What you will do. Could you write out the lines below exactly, beginning with the first and finishing with the one that contains "The predicted pose"?

----------------------------------------

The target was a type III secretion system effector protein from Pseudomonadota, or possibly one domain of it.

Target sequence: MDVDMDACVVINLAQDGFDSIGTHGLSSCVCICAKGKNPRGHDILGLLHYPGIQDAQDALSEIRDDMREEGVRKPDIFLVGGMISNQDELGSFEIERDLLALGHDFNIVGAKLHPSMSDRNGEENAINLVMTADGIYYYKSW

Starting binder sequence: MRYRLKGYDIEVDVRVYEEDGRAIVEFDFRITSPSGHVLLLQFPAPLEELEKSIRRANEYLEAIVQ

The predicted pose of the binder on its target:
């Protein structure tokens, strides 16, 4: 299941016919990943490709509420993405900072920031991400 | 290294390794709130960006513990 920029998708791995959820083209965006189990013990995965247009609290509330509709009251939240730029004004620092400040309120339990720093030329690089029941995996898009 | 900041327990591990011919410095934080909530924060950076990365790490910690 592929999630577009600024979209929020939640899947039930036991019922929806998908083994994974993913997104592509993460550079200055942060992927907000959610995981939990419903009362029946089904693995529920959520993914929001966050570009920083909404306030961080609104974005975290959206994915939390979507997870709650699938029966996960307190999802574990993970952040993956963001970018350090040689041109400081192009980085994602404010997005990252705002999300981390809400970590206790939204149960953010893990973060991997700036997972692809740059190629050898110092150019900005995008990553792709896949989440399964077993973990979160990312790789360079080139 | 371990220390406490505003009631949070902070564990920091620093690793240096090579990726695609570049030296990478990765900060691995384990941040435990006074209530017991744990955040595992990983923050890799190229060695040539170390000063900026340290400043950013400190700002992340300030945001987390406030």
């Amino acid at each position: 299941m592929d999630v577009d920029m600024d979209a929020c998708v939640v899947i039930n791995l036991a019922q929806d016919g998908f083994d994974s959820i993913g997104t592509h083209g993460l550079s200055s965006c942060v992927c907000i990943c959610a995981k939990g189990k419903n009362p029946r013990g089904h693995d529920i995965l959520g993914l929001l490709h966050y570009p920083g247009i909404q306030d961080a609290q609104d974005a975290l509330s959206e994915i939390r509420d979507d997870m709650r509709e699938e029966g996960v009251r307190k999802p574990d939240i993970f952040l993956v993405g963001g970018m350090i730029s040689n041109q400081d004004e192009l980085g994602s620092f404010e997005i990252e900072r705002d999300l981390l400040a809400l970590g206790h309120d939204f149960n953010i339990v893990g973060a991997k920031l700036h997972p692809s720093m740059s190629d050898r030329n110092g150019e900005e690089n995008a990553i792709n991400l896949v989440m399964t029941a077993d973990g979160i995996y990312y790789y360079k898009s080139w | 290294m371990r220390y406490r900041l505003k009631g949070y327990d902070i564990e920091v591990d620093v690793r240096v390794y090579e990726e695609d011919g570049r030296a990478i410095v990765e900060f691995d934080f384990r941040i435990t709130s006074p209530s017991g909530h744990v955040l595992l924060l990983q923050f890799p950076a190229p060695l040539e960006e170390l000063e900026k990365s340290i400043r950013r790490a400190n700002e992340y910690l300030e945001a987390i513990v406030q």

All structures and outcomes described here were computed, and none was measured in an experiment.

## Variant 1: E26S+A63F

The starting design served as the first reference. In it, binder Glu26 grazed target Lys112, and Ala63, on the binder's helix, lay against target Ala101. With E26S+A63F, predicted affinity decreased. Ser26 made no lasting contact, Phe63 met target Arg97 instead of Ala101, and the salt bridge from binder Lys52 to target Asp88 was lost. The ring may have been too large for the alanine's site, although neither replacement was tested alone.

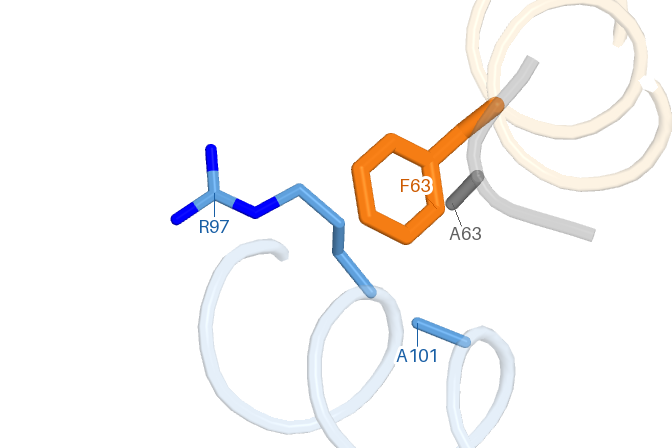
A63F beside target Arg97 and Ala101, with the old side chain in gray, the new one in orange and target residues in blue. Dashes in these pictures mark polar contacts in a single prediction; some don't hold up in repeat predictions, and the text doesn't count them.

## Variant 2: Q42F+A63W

----------------------------------------

Response area.
The target was a type III secretion system effector protein from Pseudomonadota, or possibly one domain of it.

Target sequence: MDVDMDACVVINLAQDGFDSIGTHGLSSCVCICAKGKNPRGHDILGLLHYPGIQDAQDALSEIRDDMREEGVRKPDIFLVGGMISNQDELGSFEIERDLLALGHDFNIVGAKLHPSMSDRNGEENAINLVMTADGIYYYKSW

Starting binder sequence: MRYRLKGYDIEVDVRVYEEDGRAIVEFDFRITSPSGHVLLLQFPAPLEELEKSIRRANEYLEAIVQ

The predicted pose of the binder on its target:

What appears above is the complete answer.